这才是真正的华夏武术啊。后世那些东西,都是什么玩意儿。
直到此时,戚金才说话了:
“稚虎兄弟,俺这点功夫微不足道。伯父才是真正的武士,披坚执锐,可敌百卒,所向披靡啊。”
就在这时,宁采薇抱着宁清尘到了。
姐妹两人看到狼狈的朱寅,不禁都怔住了。
这是被揍了么?
“咯咯咯…”笑点低的宁医生,忍不住笑了。
“义父!”宁采薇也跟着朱寅称呼义父。
戚继光点点头,他很喜欢这个小姑娘,一看就是那种心灵剔透的女子。
更让他满意的是,她没有裹脚。不裹脚的女子,可是难得啊。
戚继光忽然发现,那个女婴正一脸好奇的盯着自己,一眨不眨。
女婴的眼神,也有点奇怪。
朱寅眼见宁医生到了,这才问道:“义父的病如何了?”
戚金回答道:“伯父咳嗽,干咳。尤其是夜里,咳嗽剧烈,大夫说肺脏有损…还有两腿关节酸痛,说是痹症…”

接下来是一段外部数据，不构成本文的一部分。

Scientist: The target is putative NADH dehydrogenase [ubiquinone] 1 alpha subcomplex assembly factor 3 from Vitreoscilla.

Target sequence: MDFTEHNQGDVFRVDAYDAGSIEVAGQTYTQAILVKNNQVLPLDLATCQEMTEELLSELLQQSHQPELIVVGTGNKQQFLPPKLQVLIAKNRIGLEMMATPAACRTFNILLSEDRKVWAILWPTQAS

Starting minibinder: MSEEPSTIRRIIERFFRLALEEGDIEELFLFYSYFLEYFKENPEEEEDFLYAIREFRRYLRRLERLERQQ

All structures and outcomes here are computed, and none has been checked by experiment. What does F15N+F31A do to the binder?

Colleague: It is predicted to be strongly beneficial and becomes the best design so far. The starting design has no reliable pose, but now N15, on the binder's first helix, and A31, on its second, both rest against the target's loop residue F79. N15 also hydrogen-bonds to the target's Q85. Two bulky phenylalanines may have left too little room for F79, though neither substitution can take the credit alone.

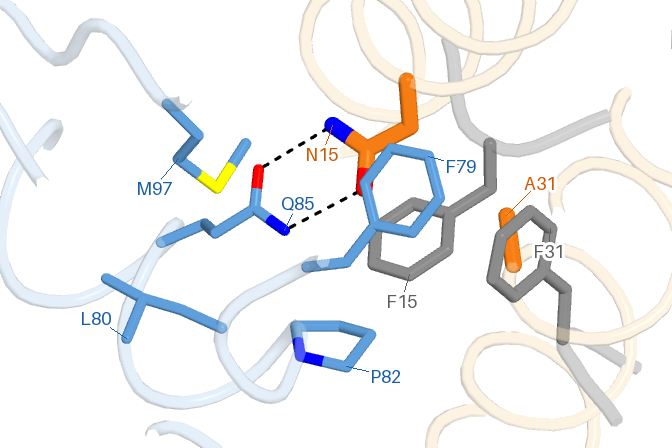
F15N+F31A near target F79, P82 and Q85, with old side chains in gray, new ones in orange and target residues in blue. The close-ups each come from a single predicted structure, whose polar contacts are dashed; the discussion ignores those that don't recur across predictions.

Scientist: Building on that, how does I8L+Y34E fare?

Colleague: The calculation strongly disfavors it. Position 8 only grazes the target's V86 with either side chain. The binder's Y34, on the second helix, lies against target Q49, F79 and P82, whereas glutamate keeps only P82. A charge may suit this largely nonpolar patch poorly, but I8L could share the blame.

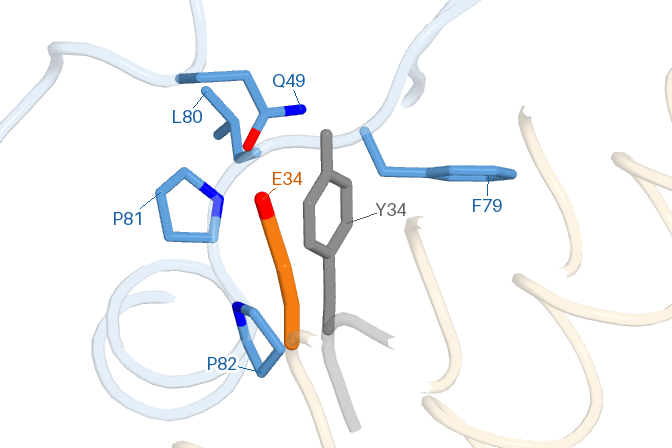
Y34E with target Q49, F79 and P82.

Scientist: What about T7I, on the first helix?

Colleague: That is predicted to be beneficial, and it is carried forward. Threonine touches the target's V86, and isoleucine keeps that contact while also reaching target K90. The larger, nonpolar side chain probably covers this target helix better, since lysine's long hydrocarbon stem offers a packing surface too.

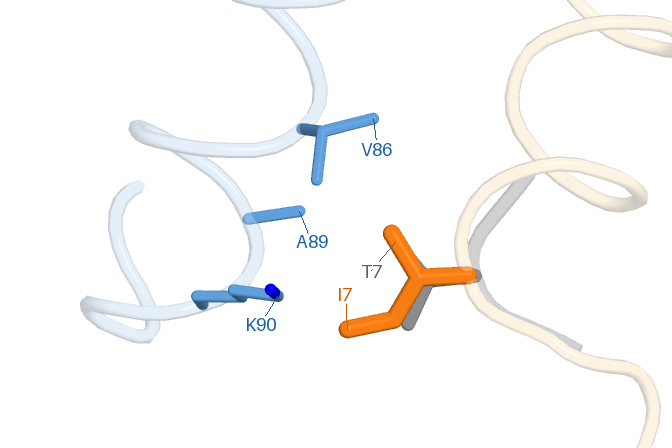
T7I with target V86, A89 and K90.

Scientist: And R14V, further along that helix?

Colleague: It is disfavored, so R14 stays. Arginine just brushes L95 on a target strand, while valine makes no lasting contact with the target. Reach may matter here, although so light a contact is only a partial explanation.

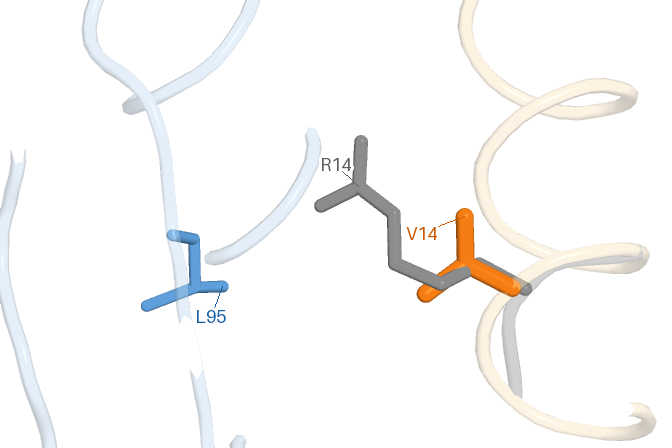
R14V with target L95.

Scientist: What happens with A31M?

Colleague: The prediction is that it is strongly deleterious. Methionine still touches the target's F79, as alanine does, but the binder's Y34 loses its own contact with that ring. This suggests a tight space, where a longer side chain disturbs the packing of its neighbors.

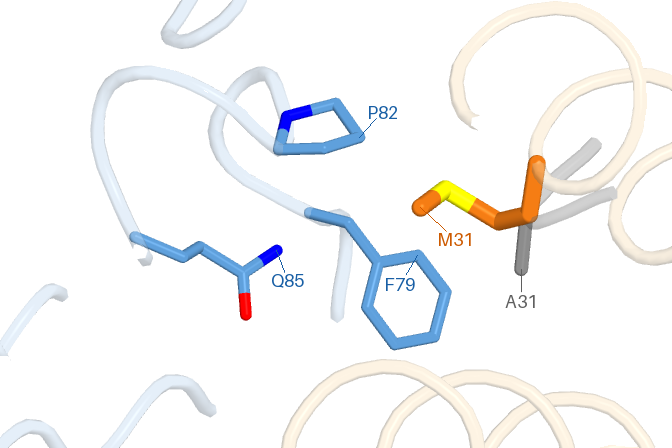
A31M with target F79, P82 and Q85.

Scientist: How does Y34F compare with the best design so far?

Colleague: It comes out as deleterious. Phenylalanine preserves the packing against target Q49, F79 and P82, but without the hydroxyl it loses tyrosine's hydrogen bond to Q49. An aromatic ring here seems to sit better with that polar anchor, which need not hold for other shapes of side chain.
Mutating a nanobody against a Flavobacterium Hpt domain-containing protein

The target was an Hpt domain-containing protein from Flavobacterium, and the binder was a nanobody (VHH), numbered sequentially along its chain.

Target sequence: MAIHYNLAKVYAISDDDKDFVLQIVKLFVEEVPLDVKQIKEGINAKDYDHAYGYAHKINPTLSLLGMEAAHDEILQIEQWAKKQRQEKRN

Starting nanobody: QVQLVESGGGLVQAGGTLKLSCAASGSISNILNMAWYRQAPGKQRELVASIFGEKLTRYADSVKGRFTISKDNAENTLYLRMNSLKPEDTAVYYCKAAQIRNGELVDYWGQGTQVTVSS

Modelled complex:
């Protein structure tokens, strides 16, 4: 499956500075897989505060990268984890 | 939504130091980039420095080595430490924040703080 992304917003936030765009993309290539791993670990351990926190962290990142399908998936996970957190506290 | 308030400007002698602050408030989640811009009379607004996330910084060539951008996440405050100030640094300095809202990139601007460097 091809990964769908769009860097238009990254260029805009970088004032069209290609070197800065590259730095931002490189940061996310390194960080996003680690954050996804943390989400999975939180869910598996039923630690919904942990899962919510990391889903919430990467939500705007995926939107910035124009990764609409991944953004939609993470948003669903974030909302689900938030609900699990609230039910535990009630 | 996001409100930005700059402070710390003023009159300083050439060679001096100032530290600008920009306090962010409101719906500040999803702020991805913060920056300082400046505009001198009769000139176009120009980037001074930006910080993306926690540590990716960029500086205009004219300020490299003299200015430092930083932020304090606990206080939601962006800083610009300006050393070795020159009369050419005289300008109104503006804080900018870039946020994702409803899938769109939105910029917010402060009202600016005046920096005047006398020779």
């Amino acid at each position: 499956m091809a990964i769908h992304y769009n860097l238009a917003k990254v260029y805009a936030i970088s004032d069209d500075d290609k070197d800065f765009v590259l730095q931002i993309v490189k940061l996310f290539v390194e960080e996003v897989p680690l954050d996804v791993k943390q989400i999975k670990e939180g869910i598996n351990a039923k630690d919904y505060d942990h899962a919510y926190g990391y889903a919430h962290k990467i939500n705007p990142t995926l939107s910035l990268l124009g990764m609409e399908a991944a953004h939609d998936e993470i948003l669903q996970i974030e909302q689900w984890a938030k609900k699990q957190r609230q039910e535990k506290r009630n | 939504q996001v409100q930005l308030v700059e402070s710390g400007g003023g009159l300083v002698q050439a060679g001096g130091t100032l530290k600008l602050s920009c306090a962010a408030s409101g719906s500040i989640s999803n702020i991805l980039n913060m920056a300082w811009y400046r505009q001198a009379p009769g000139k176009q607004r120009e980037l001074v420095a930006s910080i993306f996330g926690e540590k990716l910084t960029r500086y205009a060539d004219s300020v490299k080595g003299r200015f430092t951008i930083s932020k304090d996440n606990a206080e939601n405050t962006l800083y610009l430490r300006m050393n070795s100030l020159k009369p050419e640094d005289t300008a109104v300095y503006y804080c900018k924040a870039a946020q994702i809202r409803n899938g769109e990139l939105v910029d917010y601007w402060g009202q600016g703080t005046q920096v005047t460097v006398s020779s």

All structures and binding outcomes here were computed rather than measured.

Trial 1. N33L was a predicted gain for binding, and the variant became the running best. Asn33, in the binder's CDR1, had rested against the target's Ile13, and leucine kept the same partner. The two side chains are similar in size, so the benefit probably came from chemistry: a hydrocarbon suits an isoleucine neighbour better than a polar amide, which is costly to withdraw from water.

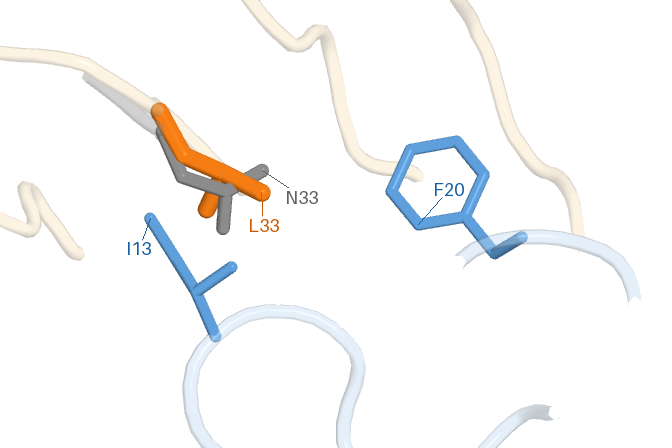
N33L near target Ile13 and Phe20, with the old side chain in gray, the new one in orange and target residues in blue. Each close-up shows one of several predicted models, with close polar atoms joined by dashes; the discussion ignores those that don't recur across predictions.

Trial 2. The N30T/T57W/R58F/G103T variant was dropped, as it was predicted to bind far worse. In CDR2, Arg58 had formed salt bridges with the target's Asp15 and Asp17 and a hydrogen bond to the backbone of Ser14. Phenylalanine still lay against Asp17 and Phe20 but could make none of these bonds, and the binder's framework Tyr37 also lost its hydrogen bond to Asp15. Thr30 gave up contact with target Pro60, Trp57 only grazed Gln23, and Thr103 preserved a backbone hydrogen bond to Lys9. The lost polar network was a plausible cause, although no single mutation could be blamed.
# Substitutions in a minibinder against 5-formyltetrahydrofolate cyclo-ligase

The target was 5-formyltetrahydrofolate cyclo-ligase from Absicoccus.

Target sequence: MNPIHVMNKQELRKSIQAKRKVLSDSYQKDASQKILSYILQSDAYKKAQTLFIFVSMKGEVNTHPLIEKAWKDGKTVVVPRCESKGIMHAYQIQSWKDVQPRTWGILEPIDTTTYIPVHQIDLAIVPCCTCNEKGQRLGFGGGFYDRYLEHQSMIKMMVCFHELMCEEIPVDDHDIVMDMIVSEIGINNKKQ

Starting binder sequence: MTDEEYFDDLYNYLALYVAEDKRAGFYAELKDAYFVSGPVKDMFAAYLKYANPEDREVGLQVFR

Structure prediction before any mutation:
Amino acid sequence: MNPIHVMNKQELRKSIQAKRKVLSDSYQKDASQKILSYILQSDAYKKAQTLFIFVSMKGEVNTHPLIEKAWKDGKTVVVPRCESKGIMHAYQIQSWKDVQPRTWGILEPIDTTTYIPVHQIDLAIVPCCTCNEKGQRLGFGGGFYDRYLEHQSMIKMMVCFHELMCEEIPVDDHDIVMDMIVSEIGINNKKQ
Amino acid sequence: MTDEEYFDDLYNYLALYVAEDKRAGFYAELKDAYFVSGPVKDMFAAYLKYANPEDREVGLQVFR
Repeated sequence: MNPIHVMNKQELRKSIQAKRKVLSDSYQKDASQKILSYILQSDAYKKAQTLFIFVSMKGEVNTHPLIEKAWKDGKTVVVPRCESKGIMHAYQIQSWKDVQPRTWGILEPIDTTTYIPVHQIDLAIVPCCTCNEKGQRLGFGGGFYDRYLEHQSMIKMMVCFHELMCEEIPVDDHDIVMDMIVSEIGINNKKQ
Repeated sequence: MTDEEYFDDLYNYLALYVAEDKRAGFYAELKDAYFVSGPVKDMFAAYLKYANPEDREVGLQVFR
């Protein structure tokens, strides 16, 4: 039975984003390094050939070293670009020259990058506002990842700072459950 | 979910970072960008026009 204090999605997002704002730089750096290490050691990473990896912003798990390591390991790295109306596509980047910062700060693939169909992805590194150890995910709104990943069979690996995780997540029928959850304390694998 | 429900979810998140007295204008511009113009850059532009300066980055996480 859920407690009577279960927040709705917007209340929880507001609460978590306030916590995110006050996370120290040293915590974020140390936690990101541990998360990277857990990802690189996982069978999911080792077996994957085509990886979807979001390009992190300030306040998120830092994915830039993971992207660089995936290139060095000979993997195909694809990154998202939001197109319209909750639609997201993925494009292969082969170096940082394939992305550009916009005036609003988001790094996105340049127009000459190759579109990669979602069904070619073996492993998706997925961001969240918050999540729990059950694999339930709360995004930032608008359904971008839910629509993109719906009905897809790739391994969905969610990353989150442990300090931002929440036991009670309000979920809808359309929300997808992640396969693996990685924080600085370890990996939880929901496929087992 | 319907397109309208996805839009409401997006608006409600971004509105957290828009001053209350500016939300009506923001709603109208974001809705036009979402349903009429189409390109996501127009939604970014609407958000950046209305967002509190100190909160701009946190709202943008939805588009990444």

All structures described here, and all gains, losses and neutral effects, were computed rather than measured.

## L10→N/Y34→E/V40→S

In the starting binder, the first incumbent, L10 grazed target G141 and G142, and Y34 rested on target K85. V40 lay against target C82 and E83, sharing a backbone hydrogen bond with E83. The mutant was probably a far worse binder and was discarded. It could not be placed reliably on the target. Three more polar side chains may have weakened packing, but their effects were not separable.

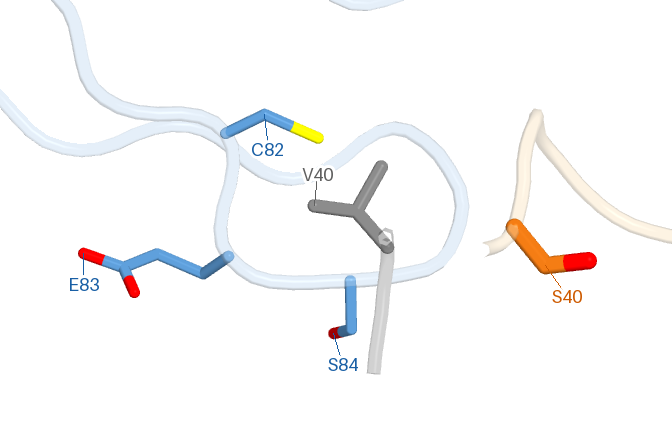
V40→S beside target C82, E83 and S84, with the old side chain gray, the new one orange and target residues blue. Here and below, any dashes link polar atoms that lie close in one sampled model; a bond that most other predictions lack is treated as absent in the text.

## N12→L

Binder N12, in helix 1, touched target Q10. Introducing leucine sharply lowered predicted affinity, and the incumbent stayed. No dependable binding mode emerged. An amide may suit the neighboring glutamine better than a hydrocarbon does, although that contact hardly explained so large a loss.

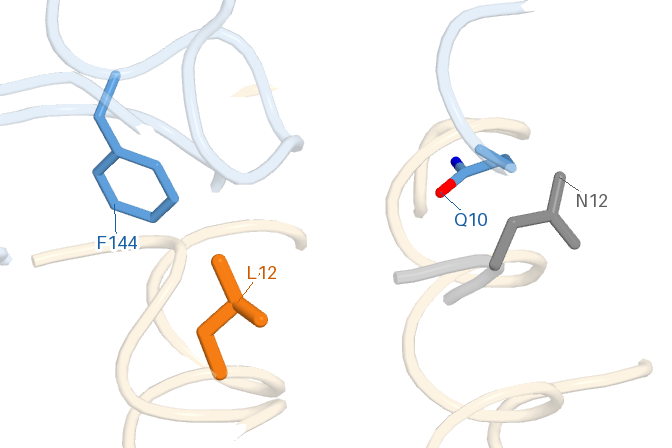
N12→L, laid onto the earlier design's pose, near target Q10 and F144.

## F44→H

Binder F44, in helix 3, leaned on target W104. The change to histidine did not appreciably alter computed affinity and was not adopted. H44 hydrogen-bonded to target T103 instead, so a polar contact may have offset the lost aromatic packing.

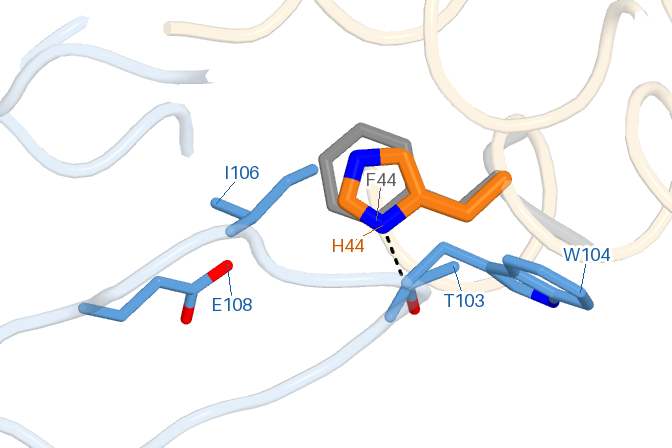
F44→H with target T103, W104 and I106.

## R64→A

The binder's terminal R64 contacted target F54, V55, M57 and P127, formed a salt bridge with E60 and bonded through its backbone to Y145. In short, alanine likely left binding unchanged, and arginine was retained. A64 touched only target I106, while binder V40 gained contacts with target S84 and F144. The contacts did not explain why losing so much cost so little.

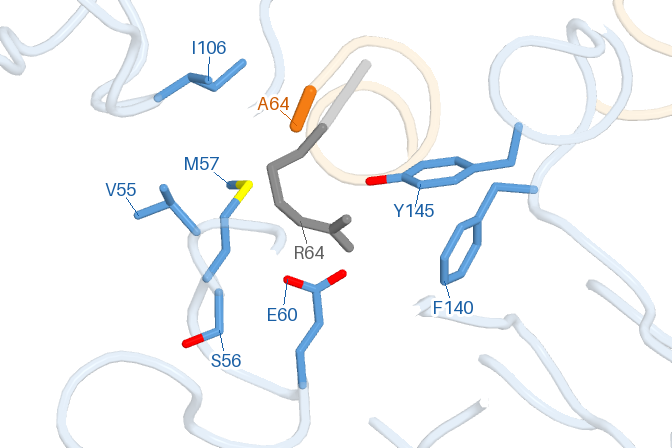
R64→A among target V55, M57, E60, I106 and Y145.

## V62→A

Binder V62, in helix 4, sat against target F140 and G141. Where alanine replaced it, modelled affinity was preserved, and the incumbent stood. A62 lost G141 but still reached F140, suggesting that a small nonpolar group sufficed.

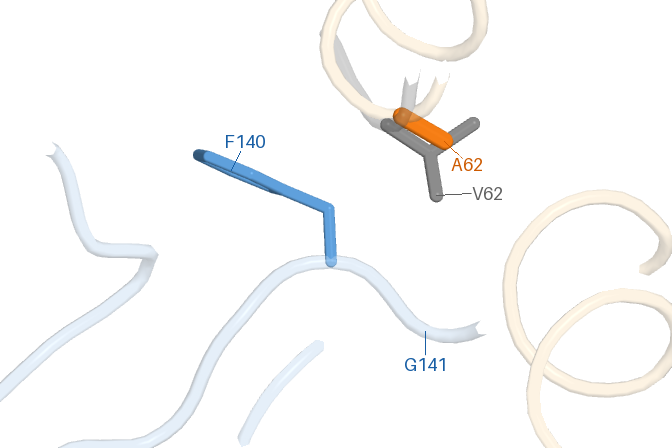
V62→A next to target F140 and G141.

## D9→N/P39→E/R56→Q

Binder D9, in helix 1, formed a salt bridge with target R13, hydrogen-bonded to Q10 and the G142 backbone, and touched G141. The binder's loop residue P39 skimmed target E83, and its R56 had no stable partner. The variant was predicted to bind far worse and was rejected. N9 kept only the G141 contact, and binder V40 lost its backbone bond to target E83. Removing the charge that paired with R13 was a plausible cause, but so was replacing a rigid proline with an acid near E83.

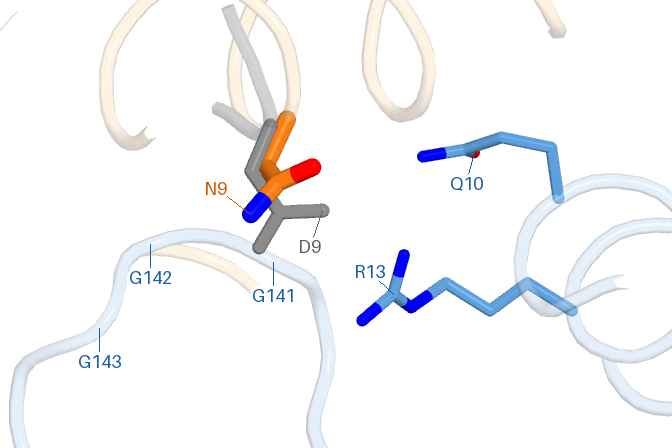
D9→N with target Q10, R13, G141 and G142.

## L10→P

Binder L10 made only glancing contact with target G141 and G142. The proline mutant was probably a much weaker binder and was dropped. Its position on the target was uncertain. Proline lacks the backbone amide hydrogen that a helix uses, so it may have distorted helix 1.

宁医生听着戚金对患者病情的叙述,一边仔细观察戚继光的气色。
宁采薇为了便于她观察,抱着她靠戚继光更近了。
戚继光摇头道:“老夫此病,就算有银子,一般医生也很难治得好,除非李时珍、陈嘉谟这样的名家。”
朱寅道:“孩儿之前遇到一个道士,送了孩儿一点药,还教了一点世外医术。不知道能不能治好义父。”
戚继光哪里会当真?只当是小儿的安慰之语,敷衍着笑道:
“俺知你有孝心。嗯,继续对打,上午要打够十次。下午,读兵书。”
宁采薇也想学武,毕竟她之前也是学跆拳道的,自以为不是弱女子。
但是,她必须先将妹妹送回去。
宁采薇问了安,就抱着妹妹回去。
回到房间之后,宁采薇才问道:“宁医生,你听也听了,看也看了,说说看吧。”
“能治,还是不能治?”
第49章 妙计
宁医生点了点小脑袋。
宁采薇顿时如释重负的松了口气。她准备好了白纸,以及一支自制的鹅毛杆笔。
房门也关的死死的。
宁采薇将笔递给妹妹,提醒道:
“不要写医生鬼画符的天书,写给人看的字,不然我看不懂。”
宁清尘小手攥住鹅毛笔,歪歪扭扭的写道:
“初诊:支原体类肺炎感染;风湿性关节炎。半年后致死病因可能是:转为重症肺炎,引发心肺功能衰竭…”
“治疗建议:注射阿莫西林纳克拉维酸钾三支,口服阿奇霉素八到十二片…心情保持平和…”
“…肺炎缓解,再用吲哚美辛一日两片、双氧芬酸钠…”
“…戚少保是古人,没有抗药性,这点药物就足够恢复他的免疫力。”
她既然写出这四种药,那就说明,药箱里是有这三四种药的。
宁采薇笑颜逐开,犹如一朵忽然开放的青莲。她猛地举起妹妹,在宁医生脸上狠狠亲了一口。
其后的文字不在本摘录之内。